■ **Instructions to follow**
Go through the data below and gather each line containing "baseline".

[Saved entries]

◇ ◇ ◇ ◇ ◇

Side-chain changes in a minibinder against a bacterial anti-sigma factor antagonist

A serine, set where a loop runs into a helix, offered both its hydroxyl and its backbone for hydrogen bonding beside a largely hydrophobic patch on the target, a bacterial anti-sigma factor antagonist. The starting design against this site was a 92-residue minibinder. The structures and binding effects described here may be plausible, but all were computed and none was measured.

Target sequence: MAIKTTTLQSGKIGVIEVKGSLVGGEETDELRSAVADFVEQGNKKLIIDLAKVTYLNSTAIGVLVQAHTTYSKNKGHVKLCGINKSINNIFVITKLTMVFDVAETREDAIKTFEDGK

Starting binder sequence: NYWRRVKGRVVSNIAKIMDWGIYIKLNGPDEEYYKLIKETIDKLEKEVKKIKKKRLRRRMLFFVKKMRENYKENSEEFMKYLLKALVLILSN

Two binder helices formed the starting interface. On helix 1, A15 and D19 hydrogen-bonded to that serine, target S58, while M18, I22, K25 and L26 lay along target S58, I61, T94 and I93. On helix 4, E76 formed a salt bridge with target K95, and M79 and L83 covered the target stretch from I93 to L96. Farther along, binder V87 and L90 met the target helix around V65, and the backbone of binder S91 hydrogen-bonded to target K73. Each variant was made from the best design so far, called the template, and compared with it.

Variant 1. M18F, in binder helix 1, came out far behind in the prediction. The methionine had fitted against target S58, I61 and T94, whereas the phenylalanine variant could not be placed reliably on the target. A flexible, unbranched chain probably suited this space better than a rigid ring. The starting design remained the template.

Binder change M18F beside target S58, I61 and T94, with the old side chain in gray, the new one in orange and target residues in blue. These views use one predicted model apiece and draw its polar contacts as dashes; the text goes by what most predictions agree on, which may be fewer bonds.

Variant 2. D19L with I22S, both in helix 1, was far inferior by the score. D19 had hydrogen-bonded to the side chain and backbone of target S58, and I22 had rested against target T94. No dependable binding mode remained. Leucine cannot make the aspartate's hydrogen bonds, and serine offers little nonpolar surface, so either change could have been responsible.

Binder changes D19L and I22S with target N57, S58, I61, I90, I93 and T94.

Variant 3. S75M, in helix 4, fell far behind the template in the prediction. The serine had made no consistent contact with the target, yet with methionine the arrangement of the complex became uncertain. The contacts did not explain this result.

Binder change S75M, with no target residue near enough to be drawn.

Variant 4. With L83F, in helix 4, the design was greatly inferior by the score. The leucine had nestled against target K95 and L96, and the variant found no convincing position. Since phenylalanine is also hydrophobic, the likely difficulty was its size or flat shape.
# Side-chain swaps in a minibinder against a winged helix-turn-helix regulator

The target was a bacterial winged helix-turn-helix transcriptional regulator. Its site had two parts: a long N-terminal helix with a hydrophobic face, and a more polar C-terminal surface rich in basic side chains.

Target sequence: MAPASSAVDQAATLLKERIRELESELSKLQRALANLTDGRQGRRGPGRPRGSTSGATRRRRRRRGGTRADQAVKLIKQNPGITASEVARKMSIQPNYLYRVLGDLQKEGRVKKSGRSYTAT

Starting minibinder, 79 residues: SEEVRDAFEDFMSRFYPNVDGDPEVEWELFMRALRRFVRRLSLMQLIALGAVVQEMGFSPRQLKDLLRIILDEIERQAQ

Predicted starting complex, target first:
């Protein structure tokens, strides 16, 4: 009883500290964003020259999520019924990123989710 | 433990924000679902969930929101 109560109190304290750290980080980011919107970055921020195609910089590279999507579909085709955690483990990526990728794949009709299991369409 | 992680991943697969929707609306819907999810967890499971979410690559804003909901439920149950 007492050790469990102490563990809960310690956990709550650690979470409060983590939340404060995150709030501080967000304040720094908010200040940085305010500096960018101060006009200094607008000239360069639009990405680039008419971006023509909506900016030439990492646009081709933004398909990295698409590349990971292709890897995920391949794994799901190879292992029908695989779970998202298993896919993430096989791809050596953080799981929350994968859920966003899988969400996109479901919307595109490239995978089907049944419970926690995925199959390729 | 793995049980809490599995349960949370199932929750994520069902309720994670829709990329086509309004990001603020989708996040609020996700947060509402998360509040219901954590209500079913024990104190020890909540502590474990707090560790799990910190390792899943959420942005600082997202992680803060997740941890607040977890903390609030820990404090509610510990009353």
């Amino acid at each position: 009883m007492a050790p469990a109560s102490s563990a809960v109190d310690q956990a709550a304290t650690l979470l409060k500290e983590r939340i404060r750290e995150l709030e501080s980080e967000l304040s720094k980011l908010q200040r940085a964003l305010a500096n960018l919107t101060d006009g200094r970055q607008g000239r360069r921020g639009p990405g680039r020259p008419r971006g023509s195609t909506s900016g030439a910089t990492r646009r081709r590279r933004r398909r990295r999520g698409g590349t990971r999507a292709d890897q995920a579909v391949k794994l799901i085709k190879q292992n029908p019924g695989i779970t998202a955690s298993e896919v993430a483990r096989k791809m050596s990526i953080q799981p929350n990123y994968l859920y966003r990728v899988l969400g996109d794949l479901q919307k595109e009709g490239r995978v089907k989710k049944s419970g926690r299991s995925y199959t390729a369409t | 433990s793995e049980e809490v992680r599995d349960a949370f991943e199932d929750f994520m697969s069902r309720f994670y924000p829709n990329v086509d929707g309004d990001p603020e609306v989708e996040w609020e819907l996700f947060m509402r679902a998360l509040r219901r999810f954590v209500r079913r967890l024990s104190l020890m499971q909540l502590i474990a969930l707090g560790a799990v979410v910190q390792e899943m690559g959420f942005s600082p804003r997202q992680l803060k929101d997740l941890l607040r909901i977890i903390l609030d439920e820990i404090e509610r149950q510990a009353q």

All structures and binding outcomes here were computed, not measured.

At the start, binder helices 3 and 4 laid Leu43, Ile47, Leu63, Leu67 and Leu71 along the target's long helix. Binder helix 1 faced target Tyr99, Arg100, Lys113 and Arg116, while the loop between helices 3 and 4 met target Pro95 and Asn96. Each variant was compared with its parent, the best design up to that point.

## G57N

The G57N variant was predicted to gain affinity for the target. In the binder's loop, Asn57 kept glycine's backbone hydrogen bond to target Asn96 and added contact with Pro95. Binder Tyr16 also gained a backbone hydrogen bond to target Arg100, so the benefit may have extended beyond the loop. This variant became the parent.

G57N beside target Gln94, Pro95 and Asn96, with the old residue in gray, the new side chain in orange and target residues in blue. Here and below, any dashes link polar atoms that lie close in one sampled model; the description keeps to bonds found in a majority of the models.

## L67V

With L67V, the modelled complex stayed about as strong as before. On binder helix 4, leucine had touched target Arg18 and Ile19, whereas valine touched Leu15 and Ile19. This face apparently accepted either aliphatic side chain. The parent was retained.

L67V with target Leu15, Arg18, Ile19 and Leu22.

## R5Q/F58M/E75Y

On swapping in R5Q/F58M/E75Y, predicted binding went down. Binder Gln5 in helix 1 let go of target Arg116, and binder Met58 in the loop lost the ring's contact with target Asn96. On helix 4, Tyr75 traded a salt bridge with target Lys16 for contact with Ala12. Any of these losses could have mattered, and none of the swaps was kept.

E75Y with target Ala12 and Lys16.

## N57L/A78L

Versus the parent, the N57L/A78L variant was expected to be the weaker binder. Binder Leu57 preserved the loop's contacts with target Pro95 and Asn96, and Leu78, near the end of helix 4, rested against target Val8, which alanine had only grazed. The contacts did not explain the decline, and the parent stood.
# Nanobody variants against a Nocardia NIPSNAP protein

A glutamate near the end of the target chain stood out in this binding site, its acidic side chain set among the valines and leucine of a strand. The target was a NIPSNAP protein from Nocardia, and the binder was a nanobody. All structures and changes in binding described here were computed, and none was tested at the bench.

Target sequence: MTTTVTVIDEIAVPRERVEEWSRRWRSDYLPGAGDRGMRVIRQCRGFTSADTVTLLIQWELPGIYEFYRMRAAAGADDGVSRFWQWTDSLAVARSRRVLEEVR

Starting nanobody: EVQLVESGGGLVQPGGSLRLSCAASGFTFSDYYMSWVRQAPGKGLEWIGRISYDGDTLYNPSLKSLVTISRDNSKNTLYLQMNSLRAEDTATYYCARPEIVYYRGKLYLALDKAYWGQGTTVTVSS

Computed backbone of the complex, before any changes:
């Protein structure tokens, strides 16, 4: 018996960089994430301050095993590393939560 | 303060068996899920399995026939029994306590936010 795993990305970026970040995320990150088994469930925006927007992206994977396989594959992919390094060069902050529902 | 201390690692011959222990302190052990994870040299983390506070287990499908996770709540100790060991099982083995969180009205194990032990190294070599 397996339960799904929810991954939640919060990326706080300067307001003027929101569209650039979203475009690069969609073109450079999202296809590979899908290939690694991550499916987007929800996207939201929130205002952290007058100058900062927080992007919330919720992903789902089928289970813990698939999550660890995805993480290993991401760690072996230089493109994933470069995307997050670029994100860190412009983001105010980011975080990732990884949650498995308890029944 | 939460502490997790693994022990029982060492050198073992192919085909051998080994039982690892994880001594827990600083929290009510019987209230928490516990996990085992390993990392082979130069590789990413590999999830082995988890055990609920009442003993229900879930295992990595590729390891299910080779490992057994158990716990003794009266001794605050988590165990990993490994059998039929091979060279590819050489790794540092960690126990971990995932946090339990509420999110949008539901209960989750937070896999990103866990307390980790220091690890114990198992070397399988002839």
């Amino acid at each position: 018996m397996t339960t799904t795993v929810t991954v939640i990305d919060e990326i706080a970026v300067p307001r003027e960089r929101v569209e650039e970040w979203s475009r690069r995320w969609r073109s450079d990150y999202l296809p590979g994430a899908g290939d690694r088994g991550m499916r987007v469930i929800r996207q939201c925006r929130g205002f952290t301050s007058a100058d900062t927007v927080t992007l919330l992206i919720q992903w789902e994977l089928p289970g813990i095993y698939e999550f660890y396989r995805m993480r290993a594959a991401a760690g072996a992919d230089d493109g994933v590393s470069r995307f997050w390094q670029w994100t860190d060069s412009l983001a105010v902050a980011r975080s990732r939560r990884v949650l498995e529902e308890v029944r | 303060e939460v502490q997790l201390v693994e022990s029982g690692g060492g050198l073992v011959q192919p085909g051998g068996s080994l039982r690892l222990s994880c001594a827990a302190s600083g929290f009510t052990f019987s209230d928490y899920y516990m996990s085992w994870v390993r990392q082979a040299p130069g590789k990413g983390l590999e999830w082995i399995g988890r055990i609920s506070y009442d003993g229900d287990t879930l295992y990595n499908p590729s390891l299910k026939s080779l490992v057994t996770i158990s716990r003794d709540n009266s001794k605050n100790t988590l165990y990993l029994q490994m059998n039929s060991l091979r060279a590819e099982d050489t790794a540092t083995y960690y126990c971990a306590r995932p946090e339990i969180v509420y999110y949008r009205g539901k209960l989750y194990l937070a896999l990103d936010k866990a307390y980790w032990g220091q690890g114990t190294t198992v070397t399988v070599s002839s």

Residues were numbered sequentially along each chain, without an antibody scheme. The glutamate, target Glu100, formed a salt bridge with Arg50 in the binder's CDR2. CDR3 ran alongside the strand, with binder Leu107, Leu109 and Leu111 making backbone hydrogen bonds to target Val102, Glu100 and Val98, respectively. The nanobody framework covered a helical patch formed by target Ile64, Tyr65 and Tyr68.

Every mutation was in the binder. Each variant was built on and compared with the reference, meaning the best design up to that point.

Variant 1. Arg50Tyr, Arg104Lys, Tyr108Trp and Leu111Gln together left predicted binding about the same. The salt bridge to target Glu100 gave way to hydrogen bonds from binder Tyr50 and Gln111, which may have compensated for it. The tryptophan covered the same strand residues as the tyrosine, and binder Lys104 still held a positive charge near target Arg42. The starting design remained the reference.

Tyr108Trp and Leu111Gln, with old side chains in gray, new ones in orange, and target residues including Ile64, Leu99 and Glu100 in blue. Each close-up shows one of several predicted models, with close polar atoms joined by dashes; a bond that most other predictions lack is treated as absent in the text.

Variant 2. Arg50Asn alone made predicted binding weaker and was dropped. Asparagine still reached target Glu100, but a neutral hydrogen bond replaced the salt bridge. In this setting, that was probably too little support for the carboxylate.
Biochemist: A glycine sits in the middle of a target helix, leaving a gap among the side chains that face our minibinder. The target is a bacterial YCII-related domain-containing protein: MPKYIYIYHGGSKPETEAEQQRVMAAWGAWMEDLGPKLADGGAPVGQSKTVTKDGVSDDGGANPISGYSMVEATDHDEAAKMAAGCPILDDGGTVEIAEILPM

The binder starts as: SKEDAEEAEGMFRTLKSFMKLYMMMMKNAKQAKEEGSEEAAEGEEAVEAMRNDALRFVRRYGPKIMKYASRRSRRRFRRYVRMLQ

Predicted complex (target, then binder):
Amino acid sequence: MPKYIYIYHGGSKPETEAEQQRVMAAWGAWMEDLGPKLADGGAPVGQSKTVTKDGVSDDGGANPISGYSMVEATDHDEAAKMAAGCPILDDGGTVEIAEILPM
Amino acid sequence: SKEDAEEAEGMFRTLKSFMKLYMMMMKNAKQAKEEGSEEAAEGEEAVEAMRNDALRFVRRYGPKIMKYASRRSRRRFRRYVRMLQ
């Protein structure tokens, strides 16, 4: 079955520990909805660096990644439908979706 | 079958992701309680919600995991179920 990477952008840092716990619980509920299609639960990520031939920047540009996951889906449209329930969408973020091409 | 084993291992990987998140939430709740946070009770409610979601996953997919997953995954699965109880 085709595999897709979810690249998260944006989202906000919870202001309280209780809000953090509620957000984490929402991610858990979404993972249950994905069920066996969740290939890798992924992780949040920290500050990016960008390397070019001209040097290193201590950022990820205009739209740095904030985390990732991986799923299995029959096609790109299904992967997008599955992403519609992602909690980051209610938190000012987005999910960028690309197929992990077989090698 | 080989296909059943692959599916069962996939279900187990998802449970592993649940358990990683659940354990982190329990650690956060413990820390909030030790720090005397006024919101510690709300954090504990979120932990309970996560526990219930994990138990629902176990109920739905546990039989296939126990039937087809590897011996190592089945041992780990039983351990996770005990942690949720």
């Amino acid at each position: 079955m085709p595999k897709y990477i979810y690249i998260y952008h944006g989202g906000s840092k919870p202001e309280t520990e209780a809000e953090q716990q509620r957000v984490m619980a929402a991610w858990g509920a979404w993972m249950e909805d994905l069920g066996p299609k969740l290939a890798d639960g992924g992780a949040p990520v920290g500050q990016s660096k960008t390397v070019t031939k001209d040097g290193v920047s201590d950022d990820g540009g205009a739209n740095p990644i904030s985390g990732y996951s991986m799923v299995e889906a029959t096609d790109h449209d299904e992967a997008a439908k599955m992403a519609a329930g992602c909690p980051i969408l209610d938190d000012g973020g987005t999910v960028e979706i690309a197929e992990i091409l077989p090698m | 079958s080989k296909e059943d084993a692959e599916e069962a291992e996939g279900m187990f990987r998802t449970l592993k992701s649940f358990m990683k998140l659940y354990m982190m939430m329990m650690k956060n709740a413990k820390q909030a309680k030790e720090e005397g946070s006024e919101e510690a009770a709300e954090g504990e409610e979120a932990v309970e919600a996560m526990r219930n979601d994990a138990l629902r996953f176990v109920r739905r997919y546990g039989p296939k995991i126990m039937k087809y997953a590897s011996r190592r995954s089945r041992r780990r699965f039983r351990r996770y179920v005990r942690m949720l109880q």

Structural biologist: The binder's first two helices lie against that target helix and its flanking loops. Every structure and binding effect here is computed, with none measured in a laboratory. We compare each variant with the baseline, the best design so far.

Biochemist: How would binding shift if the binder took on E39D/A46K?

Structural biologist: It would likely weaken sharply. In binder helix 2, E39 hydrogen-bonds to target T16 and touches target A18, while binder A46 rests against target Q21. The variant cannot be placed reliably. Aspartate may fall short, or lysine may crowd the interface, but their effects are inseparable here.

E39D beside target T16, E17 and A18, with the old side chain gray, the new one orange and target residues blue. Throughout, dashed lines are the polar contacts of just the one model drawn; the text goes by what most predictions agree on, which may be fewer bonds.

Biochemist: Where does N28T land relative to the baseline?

◇ ◇ ◇ ◇ ◇

■ **Your solution**
Structural biologist: The binder's first two helices lie against that target helix and its flanking loops. Every structure and binding effect here is computed, with none measured in a laboratory. We compare each variant with the baseline, the best design so far.
Biochemist: Where does N28T land relative to the baseline?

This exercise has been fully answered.